Infectious Disease (Notification) Act 1889
- Parliament of the United Kingdom
- Long title: An Act to provide for the Notification of Infectious Disease to Local Authorities.
- Citation: 52 & 53 Vict. c. 72
- Territorial extent: United Kingdom

Dates
- Royal assent: 30 August 1889
- Repealed: England and Wales: 1 October 1937; Northern Ireland: ^{[date missing]}; Scotland: 1 January 2010;

Other legislation
- Amended by: Public Health (London) Act 1891; Infectious Disease (Notification) Extension Act 1899; Local Government Act 1933;
- Repealed by: England and Wales: Public Health Act 1936; Northern Ireland: Public Health Act (Northern Ireland) 1967; Scotland: Public Health etc. (Scotland) Act 2008;

Status: Repealed

Text of statute as originally enacted

Revised text of statute as amended

Text of the Infectious Disease (Notification) Act 1889 as in force today (including any amendments) within the United Kingdom, from legislation.gov.uk.

= Infectious Disease (Notification) Act 1889 =

Act of the Parliament of the United Kingdom

The Infectious Disease (Notification) Act 1889 (52 & 53 Vict. c. 72) was an act of the Parliament of the United Kingdom. It was compulsory in London and optional in the rest of the country. It later became a mandatory law with the Infectious Disease (Notification) Extension Act 1899 (62 & 63 Vict. c. 8). These acts required householders and/or general practitioners to report cases of infectious disease to the local sanitary authority. The following diseases were covered by the acts: smallpox, cholera, diphtheria, membranous croup. erysipelas, scarlatina or scarlet fever, typhus fever, typhoid fever, enteric fever, relapsing fever, continued fever and puerperal fever. Householders or general practitioners who failed to notify a case of one of these diseases was liable to a fine of up to forty shillings.
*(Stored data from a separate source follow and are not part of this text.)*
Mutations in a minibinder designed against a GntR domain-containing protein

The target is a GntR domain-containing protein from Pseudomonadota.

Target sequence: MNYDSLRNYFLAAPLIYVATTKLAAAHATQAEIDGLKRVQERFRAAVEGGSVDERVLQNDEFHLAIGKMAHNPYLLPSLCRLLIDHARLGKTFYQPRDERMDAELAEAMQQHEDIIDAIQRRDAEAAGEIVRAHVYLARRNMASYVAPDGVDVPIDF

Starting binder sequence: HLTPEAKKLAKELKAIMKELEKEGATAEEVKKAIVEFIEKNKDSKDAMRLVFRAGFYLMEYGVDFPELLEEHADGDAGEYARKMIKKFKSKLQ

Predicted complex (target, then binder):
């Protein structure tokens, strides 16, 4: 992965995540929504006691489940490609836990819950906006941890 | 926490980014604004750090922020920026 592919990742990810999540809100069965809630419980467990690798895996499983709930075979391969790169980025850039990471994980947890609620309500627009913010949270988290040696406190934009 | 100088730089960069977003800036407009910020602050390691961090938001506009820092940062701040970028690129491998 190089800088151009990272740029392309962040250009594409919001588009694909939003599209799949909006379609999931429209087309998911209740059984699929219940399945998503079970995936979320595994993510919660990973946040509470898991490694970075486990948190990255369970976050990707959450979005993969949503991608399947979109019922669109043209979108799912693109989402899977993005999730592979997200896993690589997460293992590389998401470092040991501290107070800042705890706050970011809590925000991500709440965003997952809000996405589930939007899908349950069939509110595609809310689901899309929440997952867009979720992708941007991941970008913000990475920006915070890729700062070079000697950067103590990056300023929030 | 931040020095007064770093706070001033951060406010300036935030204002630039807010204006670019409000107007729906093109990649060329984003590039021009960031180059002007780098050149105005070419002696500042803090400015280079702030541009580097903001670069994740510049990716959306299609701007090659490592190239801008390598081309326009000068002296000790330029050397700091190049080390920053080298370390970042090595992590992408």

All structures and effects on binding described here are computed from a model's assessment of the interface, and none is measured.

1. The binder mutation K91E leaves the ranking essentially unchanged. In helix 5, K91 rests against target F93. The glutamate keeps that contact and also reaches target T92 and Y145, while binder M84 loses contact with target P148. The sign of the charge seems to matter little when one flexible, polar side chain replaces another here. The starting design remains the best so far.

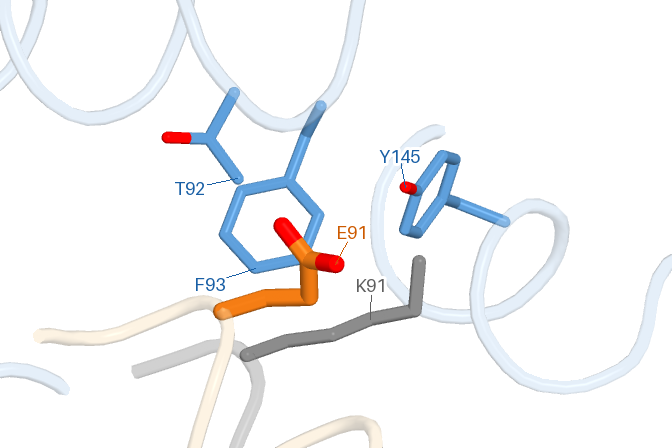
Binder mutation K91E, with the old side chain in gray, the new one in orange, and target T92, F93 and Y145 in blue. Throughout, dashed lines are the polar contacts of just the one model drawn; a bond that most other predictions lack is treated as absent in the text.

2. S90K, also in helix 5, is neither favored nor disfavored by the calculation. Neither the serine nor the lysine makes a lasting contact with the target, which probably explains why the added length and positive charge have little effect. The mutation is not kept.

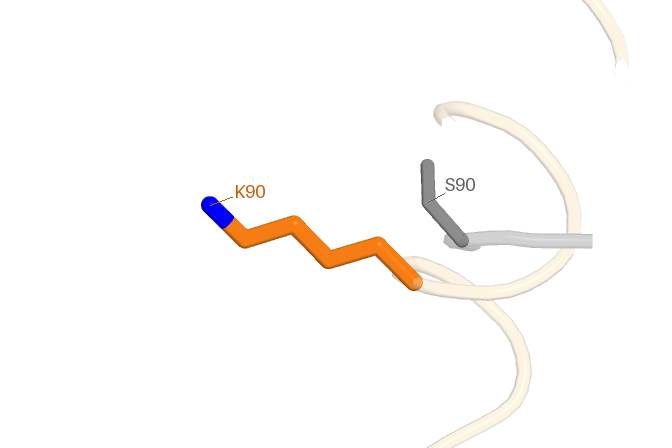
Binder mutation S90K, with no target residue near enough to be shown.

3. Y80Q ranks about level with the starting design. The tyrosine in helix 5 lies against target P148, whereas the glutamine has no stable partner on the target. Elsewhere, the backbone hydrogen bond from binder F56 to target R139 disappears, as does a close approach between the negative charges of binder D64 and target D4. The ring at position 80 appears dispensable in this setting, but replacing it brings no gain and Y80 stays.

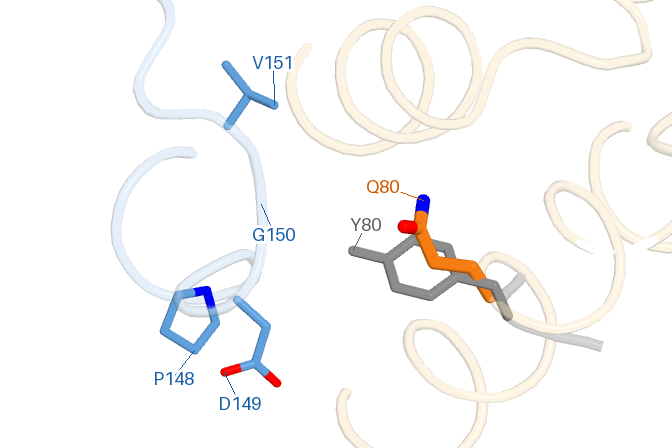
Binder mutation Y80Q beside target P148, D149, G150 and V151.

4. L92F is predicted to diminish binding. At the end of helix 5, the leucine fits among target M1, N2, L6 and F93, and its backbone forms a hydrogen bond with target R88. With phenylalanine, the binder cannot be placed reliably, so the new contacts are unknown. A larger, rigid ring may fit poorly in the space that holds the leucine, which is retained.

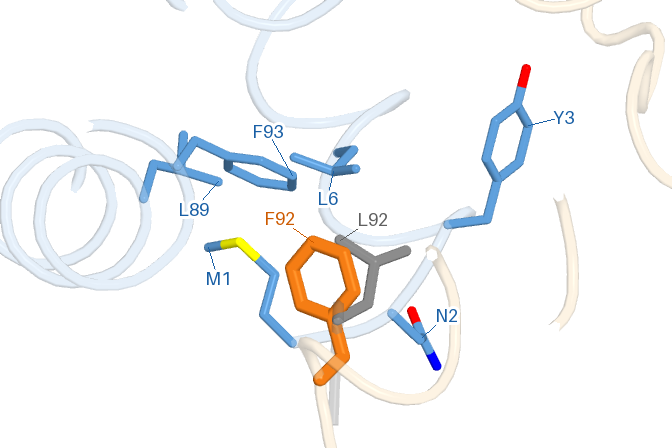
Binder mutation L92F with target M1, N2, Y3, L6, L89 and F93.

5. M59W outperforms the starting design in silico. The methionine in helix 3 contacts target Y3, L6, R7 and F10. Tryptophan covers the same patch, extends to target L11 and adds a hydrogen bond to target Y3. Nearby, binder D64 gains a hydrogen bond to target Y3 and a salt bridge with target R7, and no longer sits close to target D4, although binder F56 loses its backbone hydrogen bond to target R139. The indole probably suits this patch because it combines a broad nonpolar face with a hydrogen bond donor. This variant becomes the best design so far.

The act came about after experiments in fifty provincial towns and cities that had adopted some form of infectious diseases notification through a local act of Parliament. These local laws were important forerunners of the national legislation, but they covered less than one-quarter of the country’s urban population and no rural sanitary authority had a local act in place in 1889. The act was widely taken up and by the time the mandatory act came into effect, notification reached almost all corners of the UK.

Following receipt of a notification certificate, the local sanitary authority's Medical Officer of Health could pursue existing public health laws, such as the Public Health Act 1875 (38 & 39 Vict. c. 55), to isolate patients in hospital, disinfect property and belongings, suspend schooling, and temporarily close businesses.